SA alleviates MASH by decreasing lipid accumulation and lipotoxicity in hepatocytes, at least partially by targeting Mup3, and subsequently blocks MASH process. Therefore, SA could be a promising hepatoprotective agent in the context of MASH.
代谢功能障碍相关脂肪性肝炎(MASH)是一种炎症性脂毒性疾病,其特征为肝脂肪变性、肝细胞损伤、炎症以及不同阶段的纤维化。苏木酮A(SA)是一种黄酮类化合物,具有抗炎和肝脏保护活性。然而,SA对MASH的影响仍不明确。我们评估了SA对MASH小鼠肝细胞脂毒性、炎症和纤维化状况的影响及其潜在机制。
采用喂食蛋氨酸-胆碱缺乏(MCD)饮食的传统小鼠MASH模型来评估SA在体内对MASH的作用。利用药物靶点预测和肝脏转录组学来阐明SA的潜在作用。应用AML12细胞在体外进一步探究SA的作用及其机制。
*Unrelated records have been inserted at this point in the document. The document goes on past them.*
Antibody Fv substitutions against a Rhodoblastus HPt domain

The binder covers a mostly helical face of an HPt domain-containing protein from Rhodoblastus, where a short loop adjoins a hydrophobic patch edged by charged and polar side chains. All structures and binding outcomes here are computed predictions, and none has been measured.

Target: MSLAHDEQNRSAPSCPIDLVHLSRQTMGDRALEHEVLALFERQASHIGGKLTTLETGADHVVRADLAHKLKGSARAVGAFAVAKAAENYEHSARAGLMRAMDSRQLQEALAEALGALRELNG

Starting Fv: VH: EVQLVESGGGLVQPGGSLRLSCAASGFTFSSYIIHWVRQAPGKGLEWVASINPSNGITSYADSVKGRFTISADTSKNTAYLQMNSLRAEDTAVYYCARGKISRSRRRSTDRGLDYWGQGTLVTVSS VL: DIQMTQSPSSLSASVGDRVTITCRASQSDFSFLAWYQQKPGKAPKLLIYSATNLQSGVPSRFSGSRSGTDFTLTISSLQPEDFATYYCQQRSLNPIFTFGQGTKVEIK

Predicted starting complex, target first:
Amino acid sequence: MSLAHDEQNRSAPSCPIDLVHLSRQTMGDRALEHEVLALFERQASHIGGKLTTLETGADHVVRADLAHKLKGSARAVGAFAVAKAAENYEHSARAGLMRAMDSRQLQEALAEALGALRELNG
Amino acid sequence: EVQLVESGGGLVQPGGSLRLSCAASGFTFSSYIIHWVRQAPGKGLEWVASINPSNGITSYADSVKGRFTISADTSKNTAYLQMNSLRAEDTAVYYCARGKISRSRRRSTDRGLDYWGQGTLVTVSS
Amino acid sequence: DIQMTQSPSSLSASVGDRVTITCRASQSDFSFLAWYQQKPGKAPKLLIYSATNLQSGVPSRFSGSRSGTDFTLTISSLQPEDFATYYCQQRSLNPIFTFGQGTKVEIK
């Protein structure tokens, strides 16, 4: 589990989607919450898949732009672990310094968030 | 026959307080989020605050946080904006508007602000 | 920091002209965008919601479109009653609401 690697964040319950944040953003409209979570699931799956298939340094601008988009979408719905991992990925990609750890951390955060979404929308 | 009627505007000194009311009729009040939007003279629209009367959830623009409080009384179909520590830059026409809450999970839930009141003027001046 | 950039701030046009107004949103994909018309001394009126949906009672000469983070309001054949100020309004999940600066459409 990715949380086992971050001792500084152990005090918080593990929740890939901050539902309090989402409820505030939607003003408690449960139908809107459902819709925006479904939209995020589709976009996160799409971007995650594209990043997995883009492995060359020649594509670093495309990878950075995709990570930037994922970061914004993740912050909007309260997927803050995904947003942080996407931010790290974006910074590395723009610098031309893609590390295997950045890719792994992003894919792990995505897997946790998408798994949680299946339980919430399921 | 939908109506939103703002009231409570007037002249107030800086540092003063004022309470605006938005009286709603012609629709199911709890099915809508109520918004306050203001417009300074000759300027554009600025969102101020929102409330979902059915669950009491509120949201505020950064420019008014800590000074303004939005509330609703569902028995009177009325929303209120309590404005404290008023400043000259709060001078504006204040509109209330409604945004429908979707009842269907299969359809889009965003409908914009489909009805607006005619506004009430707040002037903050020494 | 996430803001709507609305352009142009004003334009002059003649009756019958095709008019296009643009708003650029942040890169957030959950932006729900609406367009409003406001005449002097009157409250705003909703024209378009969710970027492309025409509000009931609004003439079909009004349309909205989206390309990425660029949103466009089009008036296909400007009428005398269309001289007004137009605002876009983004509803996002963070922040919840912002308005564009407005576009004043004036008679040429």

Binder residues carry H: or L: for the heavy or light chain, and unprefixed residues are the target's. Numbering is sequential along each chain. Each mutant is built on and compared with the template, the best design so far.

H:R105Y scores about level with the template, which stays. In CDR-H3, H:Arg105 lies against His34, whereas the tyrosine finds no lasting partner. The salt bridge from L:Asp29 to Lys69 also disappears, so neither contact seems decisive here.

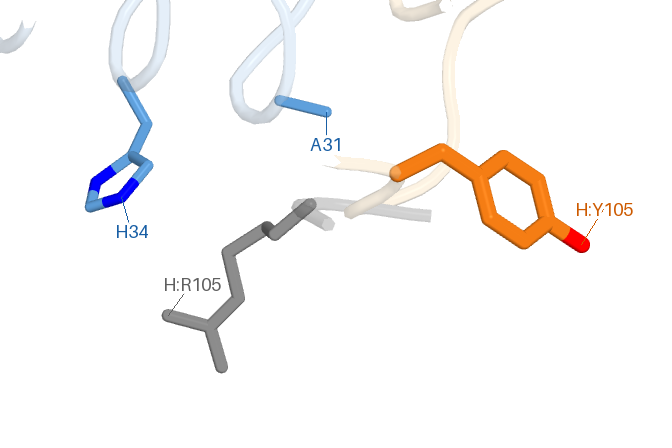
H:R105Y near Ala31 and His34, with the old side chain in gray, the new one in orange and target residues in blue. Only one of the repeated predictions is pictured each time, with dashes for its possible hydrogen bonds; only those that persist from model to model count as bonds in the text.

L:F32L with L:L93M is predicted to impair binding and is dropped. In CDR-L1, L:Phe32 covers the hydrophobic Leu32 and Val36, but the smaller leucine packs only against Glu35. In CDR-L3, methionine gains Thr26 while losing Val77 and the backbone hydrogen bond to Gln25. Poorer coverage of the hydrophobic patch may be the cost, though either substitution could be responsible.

计算机模拟预测表明,SA可调节炎症、胰岛素抵抗、脂质代谢和胶原蛋白分解代谢过程。用SA治疗可剂量依赖性地降低饮食诱发的MASH小鼠血清谷丙转氨酶(ALT)和谷草转氨酶(AST)升高的水平,高剂量SA治疗表现出与水飞蓟宾相似的效果。此外,SA治疗以剂量依赖性方式显著减少了代谢应激引起的脂质沉积、炎症和纤维化。此外,SA减轻了棕榈酸酯引发的肝细胞脂毒性。肝脏转录组学进一步证实了上述发现。值得注意的是,mRNA测序分析和分子生物学实验表明,SA在统计学上上调了主要尿蛋白3(Mup3)的肝脏表达,从而促进脂质转运并抑制脂毒性。此外,肝细胞中Mup3的敲低显著消除了SA提供的肝脏保护作用。
SA通过减少肝细胞中的脂质积累和脂毒性来减轻MASH,至少部分是通过靶向Mup3,随后阻断MASH进程。因此,在MASH背景下,SA可能是一种有前景的肝脏保护剂。